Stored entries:
>>>>

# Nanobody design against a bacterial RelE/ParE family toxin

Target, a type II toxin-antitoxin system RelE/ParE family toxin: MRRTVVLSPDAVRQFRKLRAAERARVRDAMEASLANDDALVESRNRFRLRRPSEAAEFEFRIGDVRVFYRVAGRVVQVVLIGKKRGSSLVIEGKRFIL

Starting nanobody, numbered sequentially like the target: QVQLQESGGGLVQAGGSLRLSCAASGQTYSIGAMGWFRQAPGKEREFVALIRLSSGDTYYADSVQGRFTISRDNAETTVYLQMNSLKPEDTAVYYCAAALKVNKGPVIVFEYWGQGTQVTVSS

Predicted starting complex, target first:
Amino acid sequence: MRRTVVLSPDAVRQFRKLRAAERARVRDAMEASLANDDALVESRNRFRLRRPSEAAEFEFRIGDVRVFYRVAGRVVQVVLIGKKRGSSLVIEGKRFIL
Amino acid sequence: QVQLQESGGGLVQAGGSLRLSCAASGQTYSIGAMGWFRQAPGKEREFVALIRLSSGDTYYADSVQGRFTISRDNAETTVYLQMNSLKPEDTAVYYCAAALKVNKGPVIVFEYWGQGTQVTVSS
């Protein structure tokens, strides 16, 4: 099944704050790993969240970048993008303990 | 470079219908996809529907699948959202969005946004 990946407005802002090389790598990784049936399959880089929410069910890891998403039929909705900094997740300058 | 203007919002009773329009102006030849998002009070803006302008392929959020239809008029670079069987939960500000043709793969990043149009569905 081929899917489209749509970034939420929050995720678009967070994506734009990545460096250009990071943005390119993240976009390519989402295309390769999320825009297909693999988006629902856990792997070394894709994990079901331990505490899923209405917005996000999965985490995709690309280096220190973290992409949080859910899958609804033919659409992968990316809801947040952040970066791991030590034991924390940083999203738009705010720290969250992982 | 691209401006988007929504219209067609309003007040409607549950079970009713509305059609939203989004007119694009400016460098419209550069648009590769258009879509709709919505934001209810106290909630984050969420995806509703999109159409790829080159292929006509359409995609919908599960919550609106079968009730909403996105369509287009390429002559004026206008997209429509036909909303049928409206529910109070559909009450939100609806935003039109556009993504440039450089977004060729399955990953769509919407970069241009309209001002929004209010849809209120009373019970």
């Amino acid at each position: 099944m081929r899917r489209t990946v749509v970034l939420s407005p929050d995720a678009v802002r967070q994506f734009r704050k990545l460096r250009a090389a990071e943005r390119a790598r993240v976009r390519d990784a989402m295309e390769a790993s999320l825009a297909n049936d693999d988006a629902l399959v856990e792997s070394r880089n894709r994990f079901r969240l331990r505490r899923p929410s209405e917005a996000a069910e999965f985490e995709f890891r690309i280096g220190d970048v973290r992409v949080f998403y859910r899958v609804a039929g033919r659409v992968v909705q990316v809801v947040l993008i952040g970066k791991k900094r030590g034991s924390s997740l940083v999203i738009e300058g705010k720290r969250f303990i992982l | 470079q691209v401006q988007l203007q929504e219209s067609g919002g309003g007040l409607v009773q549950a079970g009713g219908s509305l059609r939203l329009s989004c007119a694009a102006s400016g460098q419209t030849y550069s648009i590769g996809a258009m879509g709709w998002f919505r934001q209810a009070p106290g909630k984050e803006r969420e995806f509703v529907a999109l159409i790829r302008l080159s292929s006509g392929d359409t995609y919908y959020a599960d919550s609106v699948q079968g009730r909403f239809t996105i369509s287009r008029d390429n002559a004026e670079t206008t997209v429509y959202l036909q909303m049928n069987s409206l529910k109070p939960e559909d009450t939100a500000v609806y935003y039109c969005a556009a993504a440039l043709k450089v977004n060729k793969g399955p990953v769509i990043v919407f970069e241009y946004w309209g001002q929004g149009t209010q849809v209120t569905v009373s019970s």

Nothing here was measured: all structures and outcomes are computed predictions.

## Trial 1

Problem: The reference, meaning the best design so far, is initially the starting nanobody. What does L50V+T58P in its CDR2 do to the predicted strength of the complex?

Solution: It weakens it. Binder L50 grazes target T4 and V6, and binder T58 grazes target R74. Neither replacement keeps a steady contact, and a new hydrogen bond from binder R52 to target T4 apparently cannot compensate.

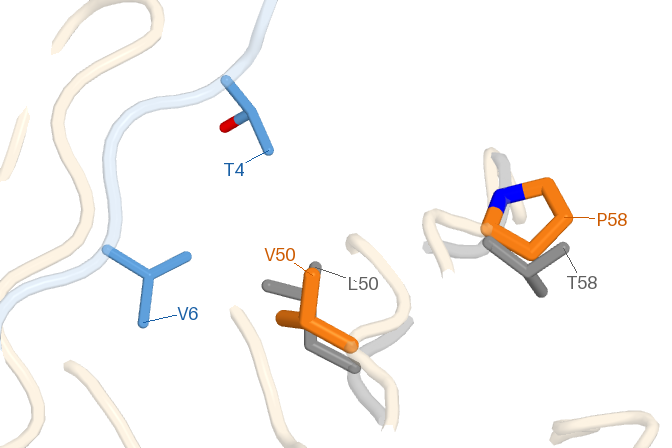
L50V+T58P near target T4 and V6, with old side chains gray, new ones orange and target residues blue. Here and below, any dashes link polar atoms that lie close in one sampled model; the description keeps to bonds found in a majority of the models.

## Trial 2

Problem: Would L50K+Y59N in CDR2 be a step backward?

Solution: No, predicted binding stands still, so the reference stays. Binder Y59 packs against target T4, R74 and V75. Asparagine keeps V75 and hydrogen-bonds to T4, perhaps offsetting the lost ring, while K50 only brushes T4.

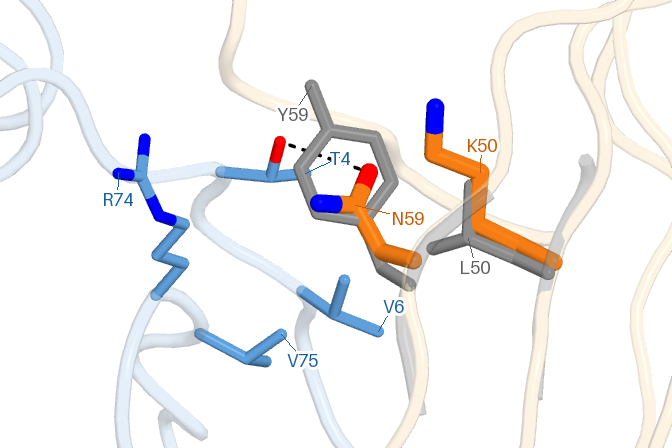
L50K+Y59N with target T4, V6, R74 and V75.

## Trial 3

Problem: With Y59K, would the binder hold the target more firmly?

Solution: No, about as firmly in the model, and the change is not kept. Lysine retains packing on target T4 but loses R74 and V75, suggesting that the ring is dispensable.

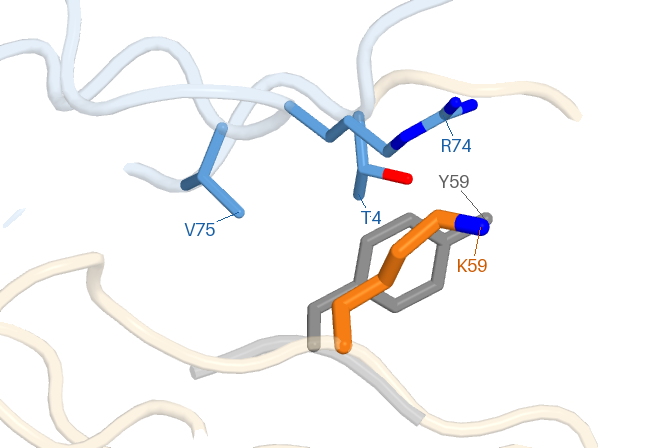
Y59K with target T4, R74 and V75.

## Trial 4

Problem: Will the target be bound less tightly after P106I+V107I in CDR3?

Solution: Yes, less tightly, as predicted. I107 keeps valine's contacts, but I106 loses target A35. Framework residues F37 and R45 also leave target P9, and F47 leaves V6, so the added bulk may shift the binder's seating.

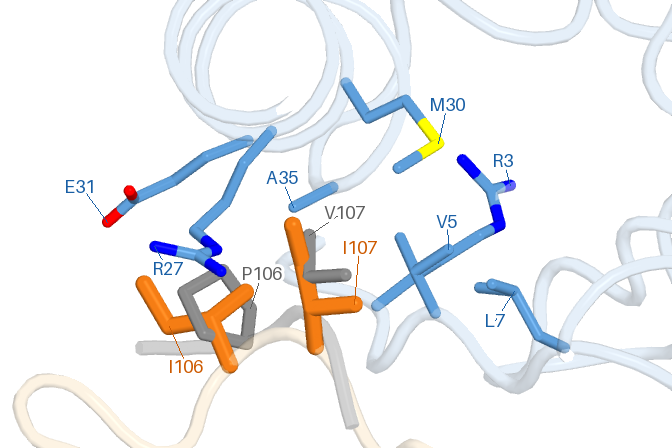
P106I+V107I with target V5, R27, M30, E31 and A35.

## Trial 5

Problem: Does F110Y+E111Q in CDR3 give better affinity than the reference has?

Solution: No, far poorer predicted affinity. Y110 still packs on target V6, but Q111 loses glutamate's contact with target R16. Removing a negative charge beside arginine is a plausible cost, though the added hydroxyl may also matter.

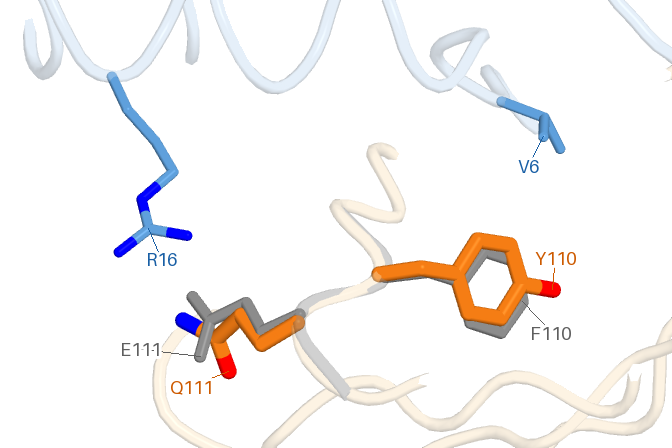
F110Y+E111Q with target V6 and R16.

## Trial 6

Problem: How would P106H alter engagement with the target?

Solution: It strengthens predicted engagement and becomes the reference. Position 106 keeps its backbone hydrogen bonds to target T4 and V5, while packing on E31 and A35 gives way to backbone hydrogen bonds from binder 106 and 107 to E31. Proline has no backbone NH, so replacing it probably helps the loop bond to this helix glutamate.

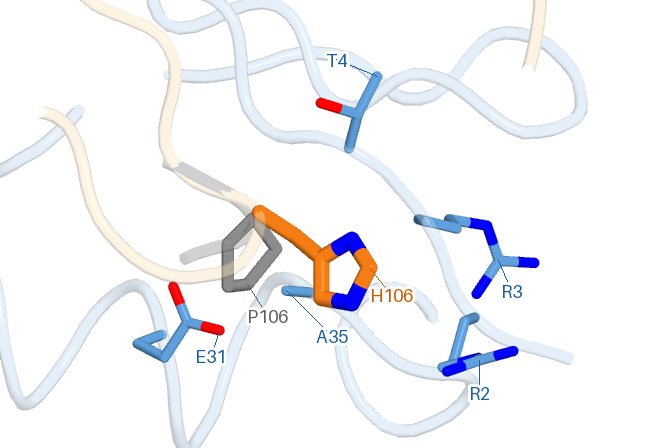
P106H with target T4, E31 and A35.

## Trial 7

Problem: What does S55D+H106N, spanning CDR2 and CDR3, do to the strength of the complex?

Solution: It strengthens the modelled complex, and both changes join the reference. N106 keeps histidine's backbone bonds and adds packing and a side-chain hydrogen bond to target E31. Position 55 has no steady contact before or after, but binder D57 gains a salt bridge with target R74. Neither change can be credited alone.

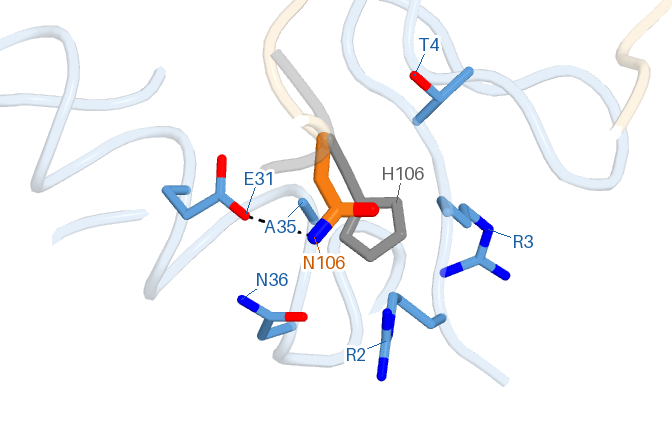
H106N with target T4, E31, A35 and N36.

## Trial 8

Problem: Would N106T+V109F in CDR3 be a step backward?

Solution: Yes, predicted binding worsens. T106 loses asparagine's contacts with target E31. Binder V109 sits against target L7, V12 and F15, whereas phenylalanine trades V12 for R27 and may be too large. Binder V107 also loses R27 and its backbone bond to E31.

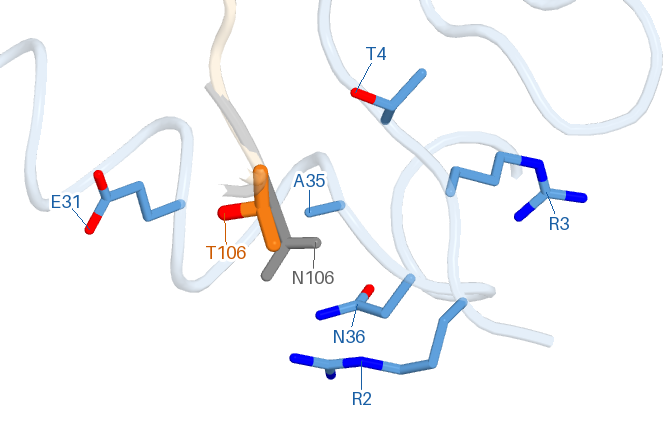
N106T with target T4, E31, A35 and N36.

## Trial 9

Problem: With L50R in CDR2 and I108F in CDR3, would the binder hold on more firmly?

<<<<

● Problem to solve
Wherever a line above includes the string "added", count it; give only the final tally.

● Result below
2